From search engines to social media, algorithms are quickly becoming a part of everyday life, and companies like Bayer, MIT and others are using them to their advantage.
From search engines to social media, algorithms are quickly becoming a part of everyday life, and companies and academic institutions like Bayer, the Massachusetts Institute of Technology (MIT) and others are using them to their advantage.
In artificial intelligence (AI) and machine learning (ML), algorithms are used to solve complex problems - including in preventative healthcare, diagnostics and drug discovery. Continue reading to learn how these technologies are being utilized in the life sciences.
Bayer Improves Radiology Diagnostics with AI
One of the most time-consuming diagnostic tools available is radiology. First, the patient sits tight for the required timeframe, before a radiologist sits down to analyze the captured images. Any number of problems can arise during this lengthy process, including misdiagnosis or overlooking a critical, small detail in a scan. Industry giant Bayer saw this problem and got to work finding a solution that could shorten radiology timeframes while also increasing accuracy.

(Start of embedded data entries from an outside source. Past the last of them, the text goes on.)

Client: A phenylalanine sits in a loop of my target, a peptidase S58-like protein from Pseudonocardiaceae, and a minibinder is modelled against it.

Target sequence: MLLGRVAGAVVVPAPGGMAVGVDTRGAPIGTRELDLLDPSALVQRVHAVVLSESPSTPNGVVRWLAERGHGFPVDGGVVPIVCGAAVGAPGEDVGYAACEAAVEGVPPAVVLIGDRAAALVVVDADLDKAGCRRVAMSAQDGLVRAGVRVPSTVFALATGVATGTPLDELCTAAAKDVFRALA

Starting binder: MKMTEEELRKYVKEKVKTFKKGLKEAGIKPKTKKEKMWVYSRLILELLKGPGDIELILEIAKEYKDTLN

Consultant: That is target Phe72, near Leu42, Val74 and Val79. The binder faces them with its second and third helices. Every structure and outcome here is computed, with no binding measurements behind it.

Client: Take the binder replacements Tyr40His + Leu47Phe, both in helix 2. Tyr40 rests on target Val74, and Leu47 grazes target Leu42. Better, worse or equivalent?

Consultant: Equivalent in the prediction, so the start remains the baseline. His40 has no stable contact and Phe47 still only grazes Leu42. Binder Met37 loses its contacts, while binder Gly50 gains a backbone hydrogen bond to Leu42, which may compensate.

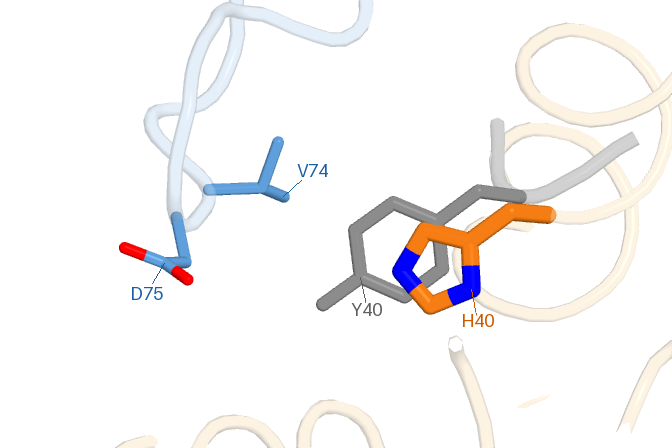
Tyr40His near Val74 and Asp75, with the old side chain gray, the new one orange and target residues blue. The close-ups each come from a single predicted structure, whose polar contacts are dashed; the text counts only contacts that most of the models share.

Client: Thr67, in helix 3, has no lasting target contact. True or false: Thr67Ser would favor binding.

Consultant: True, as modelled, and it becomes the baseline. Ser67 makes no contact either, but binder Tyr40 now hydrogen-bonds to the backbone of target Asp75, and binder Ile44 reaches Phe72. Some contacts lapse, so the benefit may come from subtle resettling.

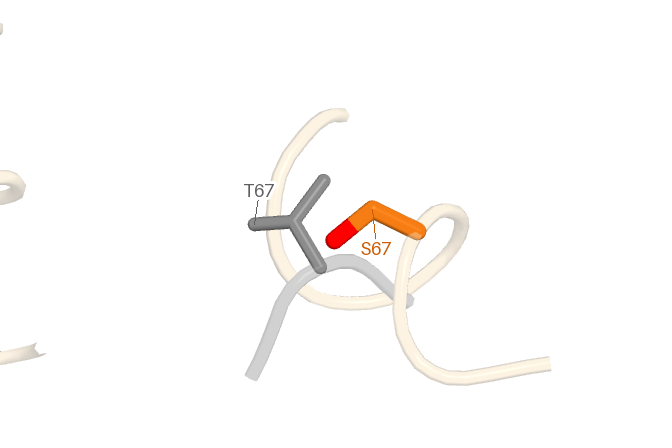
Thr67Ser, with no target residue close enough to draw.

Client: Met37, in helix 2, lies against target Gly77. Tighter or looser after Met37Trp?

Bayer has introduced Calantic Digital Solutions, a cloud-based technology designed to enhance scheduling and improve radiology diagnostics using AI. Scheduling is optimized, as patients are prioritized based on need and treated accordingly.
The technology can be used for computerized tomography (CT), X-Rays or even magnetic resonance imaging (MRI). An article published in PharmaPhorum regarding Bayer’s new approach points to a study conducted in 2018 that reported up to 40 million diagnostic errors annually, all attributed to medical imaging.

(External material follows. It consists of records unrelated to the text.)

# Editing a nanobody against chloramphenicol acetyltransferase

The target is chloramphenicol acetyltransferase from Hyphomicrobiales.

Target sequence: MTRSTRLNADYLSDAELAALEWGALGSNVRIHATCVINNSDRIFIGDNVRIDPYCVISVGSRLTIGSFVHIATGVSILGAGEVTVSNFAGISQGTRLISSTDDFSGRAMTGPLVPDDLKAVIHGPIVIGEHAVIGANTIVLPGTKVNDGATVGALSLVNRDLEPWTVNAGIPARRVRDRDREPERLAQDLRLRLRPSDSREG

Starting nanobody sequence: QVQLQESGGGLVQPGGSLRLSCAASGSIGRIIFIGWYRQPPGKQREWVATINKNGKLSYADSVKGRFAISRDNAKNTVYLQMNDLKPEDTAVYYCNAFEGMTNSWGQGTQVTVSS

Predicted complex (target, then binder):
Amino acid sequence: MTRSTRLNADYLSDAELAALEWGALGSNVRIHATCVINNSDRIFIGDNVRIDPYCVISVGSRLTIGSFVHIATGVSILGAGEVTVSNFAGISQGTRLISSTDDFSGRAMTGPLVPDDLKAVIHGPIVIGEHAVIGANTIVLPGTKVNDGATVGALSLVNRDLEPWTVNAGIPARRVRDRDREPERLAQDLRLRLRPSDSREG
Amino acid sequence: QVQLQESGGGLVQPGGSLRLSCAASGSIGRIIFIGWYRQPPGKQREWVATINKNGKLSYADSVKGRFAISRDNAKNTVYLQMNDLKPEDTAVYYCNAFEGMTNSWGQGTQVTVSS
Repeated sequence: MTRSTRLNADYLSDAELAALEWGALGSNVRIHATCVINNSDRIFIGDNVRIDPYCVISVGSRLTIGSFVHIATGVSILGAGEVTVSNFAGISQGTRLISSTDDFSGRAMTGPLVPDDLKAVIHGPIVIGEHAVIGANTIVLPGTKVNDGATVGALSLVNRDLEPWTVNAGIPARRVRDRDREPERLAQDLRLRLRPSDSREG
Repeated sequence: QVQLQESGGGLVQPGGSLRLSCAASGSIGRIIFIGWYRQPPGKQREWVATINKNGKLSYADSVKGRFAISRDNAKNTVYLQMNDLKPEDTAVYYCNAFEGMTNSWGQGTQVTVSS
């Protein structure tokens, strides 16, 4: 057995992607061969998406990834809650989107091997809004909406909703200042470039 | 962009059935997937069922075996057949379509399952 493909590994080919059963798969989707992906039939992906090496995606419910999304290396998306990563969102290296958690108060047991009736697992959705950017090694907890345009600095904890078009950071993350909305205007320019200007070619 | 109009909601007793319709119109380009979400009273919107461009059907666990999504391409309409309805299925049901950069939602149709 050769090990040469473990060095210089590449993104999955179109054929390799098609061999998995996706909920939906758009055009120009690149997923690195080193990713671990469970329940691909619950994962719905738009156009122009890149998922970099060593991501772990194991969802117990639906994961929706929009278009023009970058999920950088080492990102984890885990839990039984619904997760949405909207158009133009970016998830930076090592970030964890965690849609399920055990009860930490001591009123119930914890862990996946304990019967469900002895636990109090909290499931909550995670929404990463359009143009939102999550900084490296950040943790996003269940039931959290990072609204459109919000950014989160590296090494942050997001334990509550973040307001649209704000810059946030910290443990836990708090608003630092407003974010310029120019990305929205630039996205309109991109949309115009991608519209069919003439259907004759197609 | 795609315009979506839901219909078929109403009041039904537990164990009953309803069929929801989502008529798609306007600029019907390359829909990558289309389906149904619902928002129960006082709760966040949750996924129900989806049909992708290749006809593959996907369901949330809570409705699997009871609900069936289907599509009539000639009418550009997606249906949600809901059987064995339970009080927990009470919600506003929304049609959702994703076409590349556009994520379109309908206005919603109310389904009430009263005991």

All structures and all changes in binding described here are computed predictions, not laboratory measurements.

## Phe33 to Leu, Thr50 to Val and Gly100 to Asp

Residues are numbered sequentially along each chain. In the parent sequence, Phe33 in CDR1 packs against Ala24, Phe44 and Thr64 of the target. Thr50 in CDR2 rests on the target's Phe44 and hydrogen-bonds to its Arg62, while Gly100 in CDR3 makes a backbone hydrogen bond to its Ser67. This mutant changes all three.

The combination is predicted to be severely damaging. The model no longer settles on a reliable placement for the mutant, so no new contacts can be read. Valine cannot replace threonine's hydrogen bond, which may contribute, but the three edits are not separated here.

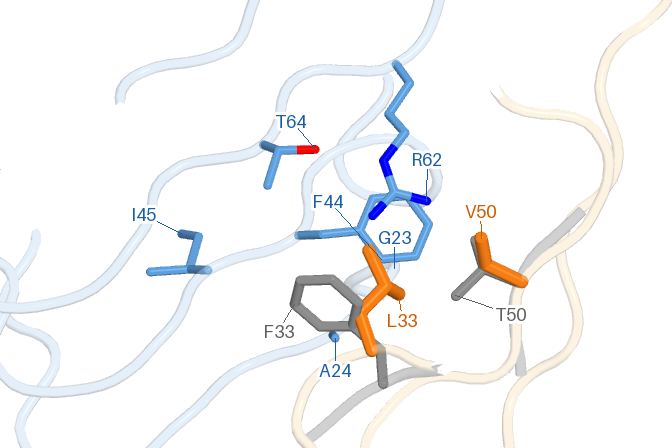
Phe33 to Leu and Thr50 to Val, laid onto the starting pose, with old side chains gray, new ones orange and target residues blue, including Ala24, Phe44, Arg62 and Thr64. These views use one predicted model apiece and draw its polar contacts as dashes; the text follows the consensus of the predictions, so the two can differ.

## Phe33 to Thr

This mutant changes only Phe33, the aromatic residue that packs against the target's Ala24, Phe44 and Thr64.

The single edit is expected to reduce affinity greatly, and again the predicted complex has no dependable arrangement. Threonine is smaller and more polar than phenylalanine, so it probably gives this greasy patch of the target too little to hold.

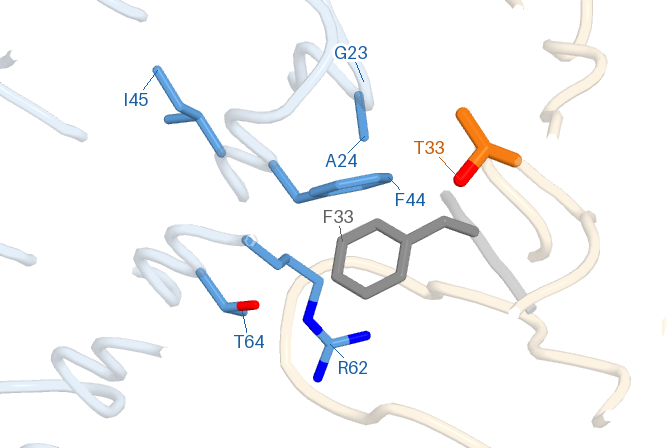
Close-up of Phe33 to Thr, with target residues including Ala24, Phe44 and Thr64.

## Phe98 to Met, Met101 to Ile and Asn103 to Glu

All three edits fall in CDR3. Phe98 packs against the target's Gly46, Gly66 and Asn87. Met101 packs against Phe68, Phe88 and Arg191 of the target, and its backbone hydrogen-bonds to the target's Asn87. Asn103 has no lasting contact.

Gerd Krueger, head of radiology at Bayer, explained the company’s incentive for launching the new technology.
“With Calantic Digital Solutions, we are entering the fastest-growing segment in the radiology market and taking the next step on our way from a product provider to a solution provider,” Krueger said.
MIT Praises ML and AI while Highlighting Ethical Concerns
The renowned Massachusetts Institute of Technology recognizes the changes that are occurring in biotech and healthcare, going as far as to publish a recognition piece that states, “It’s been exciting to see technology that rewrites and improves what we thought was an established health concept.”
The article goes on to explain how AI and ML have infiltrated human life under the guise of electronic assistants such as the FitBit or Siri, translating our speech into real purchases or calling 911 because dangerous vitals have been recorded.
However, the MIT article provides a short warning in between words of praise. While these systems seem omniscient, ethics can’t be programmed. Concerns with AI and ML ethics question whether the technology will mimic the manner in which some physicians overlook or misdiagnose conditions in underrepresented populations. Because AI and ML learn as instructed, this problem could follow medicine into the technological future.
MultiOmic Health and Mesh Bio use AI to Fill Research Gaps
While some remain skeptical of AI’s ability to uniformly improve the lives of all patients, others are getting ahead and addressing the concerns.
An Asia-based study sponsored by MultiOmic Health and Mesh Bio is in the works, aimed specifically at using AI to access and analyze the data of patients with chronic metabolic diseases.
Andrew Wu, Ph.D., co-founder and CEO of Mesh Bio, commented on the collaborative goal.
“We are delighted to partner with MultiOmic Health on this important study for patients in Asia. Their therapeutic development programs for metabolic disease intervention have deep synergies with Mesh Bio’s mission to develop digital care delivery solutions for these diseases,” he said.
Asian populations are historically underrepresented in medical literature and research, including in chronic metabolic diseases. The AI technology will use samples of patient biologic substances to analyze genetic, proteomic and metabolic data alongside traditional clinical and or diagnostic tests. The information gathered can be used in future treatment research and development efforts.